What is required ->
Give back exactly the lines of the material below that start at the line containing "At the start, the" and end at the line containing "## 1. Leu15Thr and Glu87Arg", and no others.

Dataset entries ->
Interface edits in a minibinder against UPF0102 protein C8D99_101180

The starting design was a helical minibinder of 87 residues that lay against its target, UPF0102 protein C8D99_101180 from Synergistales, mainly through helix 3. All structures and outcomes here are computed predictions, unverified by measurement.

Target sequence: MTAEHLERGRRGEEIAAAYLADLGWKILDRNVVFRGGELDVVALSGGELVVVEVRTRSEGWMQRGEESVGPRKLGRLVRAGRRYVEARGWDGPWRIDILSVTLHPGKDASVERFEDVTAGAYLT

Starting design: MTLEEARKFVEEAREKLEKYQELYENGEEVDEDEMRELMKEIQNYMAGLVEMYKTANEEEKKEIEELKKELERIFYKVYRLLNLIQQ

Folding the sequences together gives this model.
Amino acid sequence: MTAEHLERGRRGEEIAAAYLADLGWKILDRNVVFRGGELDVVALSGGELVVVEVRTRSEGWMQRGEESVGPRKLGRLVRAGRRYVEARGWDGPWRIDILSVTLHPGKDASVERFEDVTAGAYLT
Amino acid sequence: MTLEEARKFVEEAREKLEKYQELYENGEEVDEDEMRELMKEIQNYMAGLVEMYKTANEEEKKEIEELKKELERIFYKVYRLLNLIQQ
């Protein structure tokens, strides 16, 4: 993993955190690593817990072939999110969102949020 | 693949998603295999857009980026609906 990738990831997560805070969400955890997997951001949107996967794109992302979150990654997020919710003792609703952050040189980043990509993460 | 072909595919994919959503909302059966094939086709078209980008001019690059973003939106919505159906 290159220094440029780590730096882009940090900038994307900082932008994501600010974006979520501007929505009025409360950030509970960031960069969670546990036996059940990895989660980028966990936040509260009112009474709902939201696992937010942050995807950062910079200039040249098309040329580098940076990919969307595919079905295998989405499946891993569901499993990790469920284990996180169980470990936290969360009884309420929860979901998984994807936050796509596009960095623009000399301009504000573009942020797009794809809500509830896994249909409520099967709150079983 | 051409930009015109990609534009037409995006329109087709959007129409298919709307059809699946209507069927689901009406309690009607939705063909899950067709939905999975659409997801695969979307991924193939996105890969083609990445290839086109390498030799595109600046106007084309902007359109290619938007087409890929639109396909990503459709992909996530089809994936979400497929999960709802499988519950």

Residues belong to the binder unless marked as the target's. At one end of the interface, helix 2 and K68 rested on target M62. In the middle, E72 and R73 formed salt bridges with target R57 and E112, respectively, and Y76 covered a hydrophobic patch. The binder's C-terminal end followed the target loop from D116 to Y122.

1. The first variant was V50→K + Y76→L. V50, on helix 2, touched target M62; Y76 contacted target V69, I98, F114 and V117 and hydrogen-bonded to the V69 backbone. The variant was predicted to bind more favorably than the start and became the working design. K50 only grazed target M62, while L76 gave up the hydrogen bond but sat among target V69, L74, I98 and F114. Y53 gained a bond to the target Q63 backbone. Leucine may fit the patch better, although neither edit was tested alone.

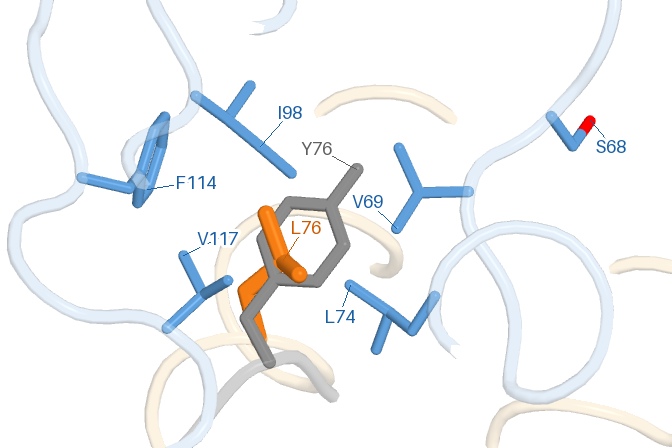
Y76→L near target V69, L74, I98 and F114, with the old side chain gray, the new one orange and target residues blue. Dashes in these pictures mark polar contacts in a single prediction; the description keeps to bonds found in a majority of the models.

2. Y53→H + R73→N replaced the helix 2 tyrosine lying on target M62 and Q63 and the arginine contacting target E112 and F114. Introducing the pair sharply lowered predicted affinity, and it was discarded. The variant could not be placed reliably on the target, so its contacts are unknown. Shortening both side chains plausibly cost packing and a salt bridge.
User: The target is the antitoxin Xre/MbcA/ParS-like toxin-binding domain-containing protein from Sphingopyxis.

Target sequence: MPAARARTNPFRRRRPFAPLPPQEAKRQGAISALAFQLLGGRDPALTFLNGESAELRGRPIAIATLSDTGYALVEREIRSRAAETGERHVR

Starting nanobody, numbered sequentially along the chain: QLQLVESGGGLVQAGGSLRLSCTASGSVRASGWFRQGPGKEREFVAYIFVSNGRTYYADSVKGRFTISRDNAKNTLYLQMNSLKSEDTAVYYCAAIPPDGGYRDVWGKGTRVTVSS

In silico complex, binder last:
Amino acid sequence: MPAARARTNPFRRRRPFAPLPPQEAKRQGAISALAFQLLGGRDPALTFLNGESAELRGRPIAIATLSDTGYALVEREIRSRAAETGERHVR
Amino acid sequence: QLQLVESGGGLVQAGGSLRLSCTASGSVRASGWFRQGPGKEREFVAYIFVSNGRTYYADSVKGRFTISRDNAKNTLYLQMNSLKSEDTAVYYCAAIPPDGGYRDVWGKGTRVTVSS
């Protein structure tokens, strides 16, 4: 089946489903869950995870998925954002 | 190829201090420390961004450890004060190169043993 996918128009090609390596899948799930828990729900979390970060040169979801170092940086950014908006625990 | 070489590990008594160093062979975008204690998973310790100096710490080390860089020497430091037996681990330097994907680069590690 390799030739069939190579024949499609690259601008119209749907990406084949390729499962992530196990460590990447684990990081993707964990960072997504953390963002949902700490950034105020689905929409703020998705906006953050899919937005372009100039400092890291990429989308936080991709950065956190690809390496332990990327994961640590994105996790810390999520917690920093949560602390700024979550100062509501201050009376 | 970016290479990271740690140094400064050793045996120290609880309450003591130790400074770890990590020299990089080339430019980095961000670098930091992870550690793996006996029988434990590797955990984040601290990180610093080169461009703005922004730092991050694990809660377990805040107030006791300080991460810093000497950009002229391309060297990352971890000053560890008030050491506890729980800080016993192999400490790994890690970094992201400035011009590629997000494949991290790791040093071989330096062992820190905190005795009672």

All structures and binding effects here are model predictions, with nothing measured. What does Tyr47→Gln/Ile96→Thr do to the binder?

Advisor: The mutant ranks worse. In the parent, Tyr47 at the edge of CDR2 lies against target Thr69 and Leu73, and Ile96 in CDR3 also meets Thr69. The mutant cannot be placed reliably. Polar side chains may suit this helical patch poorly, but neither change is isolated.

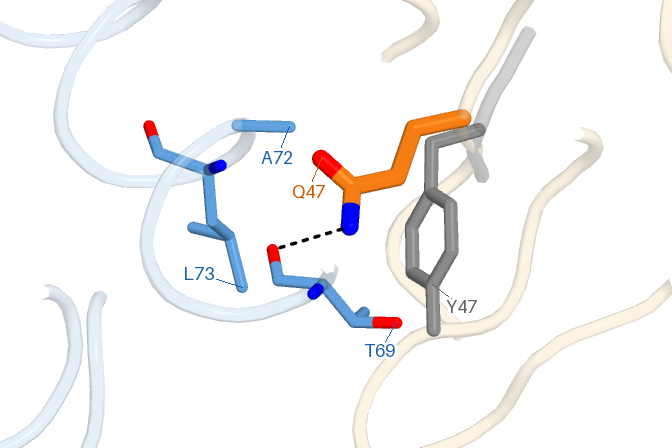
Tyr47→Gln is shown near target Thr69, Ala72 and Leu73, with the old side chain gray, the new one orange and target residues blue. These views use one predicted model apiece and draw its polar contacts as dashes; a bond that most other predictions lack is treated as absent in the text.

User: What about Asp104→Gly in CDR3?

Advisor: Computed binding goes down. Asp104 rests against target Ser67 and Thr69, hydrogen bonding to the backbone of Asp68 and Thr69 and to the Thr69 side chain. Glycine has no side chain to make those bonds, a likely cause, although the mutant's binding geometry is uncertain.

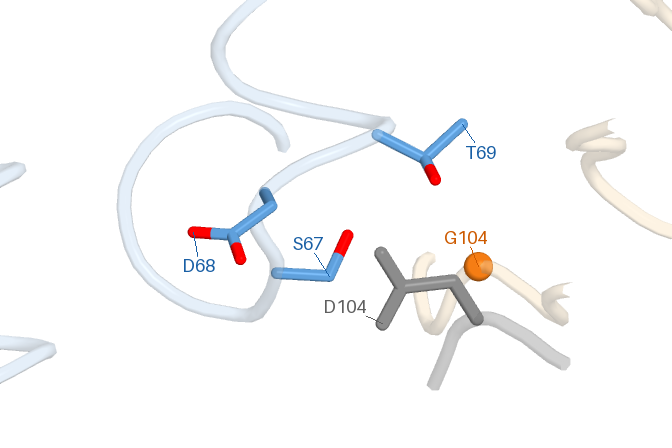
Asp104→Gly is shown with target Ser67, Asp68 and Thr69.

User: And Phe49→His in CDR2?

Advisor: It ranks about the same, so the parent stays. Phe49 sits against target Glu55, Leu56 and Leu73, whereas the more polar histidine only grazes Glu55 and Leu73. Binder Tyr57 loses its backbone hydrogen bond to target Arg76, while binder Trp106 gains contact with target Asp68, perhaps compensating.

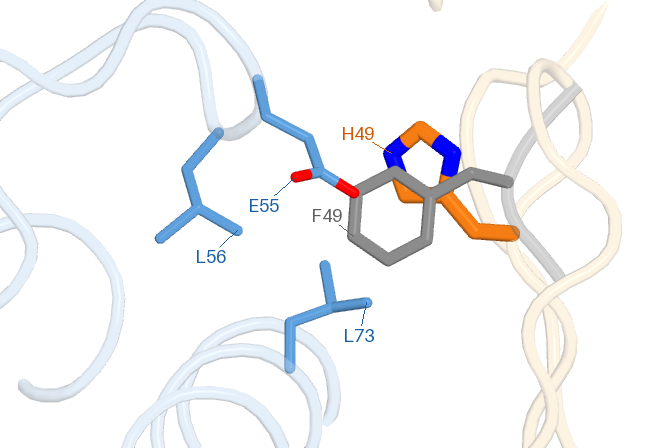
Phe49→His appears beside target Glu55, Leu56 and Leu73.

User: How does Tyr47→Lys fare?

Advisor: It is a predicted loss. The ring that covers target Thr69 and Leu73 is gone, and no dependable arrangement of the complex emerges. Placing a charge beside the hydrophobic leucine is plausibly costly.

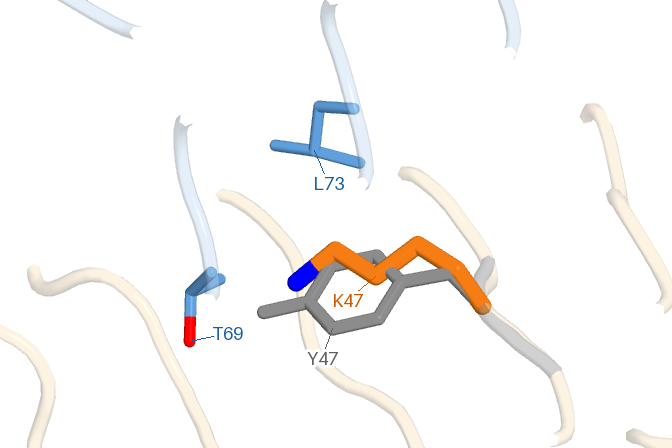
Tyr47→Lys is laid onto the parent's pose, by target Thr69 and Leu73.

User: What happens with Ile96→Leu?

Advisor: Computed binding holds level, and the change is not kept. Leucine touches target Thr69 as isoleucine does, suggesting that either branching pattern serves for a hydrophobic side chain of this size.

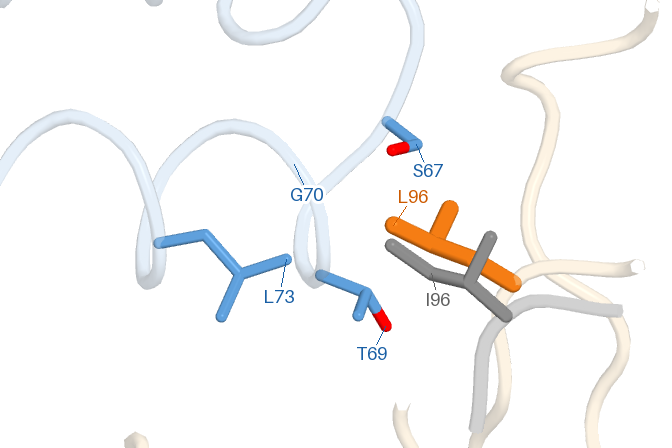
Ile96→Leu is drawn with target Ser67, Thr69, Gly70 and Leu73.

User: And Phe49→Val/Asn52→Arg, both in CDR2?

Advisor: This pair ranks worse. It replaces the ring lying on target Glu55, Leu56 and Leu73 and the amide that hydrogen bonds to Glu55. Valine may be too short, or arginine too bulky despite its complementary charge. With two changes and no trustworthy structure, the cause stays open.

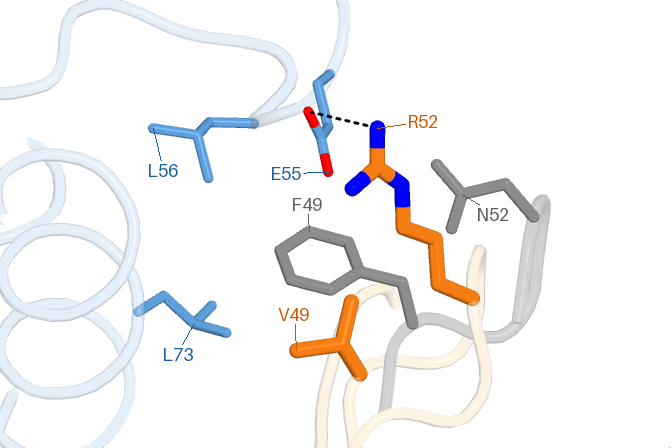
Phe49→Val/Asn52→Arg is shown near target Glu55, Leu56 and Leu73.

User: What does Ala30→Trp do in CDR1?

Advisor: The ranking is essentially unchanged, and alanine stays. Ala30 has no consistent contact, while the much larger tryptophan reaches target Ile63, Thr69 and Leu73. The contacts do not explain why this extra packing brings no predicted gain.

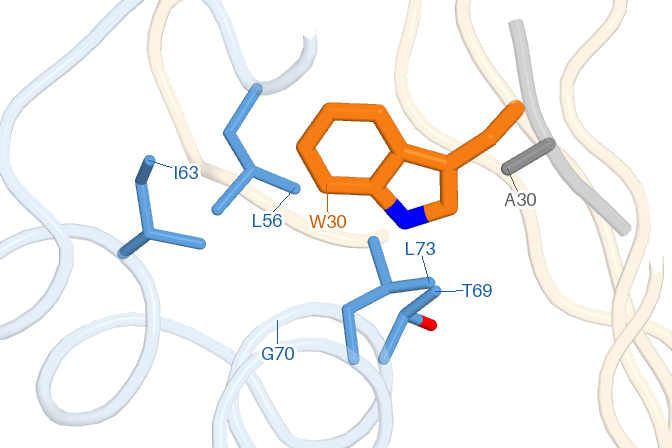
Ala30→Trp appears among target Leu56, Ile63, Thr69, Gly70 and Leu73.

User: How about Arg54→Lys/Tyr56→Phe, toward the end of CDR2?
--
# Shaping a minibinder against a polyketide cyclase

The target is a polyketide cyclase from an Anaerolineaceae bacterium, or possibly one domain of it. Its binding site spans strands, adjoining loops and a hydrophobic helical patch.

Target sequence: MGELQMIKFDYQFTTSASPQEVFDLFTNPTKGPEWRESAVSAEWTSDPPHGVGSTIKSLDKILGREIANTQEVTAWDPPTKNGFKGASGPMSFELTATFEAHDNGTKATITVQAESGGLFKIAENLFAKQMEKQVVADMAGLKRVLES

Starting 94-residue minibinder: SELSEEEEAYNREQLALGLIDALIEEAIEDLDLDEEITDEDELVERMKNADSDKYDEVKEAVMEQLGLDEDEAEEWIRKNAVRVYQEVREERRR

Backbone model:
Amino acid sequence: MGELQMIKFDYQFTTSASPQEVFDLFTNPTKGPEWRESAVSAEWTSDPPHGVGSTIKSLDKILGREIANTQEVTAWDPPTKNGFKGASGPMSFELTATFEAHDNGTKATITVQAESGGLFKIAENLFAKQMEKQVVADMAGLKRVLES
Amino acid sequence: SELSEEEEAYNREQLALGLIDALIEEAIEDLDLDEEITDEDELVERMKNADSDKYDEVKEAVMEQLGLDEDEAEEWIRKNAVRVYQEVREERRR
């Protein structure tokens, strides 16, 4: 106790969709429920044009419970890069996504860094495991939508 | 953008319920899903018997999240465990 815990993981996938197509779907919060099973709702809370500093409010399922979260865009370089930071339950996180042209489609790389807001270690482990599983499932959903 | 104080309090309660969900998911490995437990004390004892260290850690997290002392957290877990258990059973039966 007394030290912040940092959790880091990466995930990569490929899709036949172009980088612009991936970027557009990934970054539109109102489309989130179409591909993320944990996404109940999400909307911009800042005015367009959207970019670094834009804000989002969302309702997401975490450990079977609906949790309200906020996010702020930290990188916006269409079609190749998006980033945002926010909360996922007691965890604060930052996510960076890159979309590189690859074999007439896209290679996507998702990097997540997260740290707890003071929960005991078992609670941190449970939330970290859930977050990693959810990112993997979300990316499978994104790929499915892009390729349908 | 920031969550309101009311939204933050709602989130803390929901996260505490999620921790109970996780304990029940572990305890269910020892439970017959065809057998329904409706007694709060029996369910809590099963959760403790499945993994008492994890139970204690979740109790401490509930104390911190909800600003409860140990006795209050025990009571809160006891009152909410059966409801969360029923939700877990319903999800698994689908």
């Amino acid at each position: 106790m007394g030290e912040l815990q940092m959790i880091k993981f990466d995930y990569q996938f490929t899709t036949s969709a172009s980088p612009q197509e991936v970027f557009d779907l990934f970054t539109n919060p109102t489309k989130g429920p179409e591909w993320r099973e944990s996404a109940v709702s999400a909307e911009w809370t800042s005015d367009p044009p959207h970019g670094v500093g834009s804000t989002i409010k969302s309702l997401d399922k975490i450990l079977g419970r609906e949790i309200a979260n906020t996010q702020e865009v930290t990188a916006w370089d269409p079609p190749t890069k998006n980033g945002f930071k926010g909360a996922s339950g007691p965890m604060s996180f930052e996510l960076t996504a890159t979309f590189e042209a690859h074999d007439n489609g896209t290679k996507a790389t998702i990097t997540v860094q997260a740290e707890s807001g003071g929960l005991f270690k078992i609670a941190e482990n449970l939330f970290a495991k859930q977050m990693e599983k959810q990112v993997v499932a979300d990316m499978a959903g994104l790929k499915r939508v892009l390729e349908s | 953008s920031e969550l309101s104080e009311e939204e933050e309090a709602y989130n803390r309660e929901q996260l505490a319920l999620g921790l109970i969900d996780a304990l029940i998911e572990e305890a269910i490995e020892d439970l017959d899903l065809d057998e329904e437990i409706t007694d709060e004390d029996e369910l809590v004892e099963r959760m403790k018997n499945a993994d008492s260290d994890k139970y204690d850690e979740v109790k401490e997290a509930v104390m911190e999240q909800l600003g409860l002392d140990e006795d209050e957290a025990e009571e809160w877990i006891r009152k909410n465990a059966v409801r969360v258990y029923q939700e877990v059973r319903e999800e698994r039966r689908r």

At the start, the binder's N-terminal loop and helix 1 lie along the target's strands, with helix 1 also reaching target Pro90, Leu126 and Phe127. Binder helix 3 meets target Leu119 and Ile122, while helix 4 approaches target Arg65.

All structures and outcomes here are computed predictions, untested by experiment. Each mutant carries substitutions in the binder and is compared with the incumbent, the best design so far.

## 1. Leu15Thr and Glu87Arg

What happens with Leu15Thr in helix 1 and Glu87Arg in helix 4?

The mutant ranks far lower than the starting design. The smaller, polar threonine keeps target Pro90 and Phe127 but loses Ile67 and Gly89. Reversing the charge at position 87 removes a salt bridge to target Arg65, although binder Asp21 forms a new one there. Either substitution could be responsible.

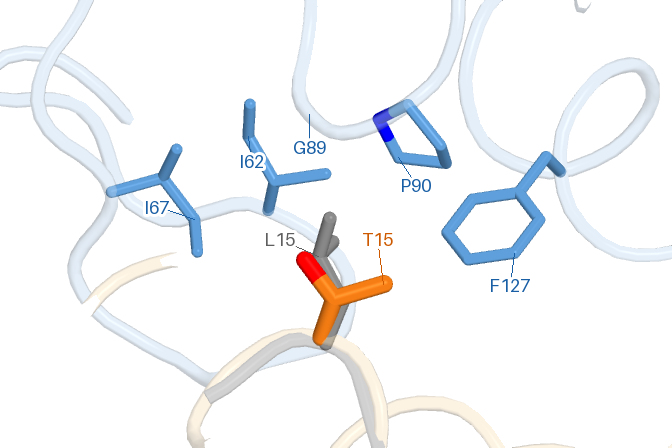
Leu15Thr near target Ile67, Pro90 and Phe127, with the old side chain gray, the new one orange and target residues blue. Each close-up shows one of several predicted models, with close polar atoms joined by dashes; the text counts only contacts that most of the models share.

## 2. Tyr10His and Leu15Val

Solution for this problem ->
At the start, the binder's N-terminal loop and helix 1 lie along the target's strands, with helix 1 also reaching target Pro90, Leu126 and Phe127. Binder helix 3 meets target Leu119 and Ile122, while helix 4 approaches target Arg65.

All structures and outcomes here are computed predictions, untested by experiment. Each mutant carries substitutions in the binder and is compared with the incumbent, the best design so far.

## 1. Leu15Thr and Glu87Arg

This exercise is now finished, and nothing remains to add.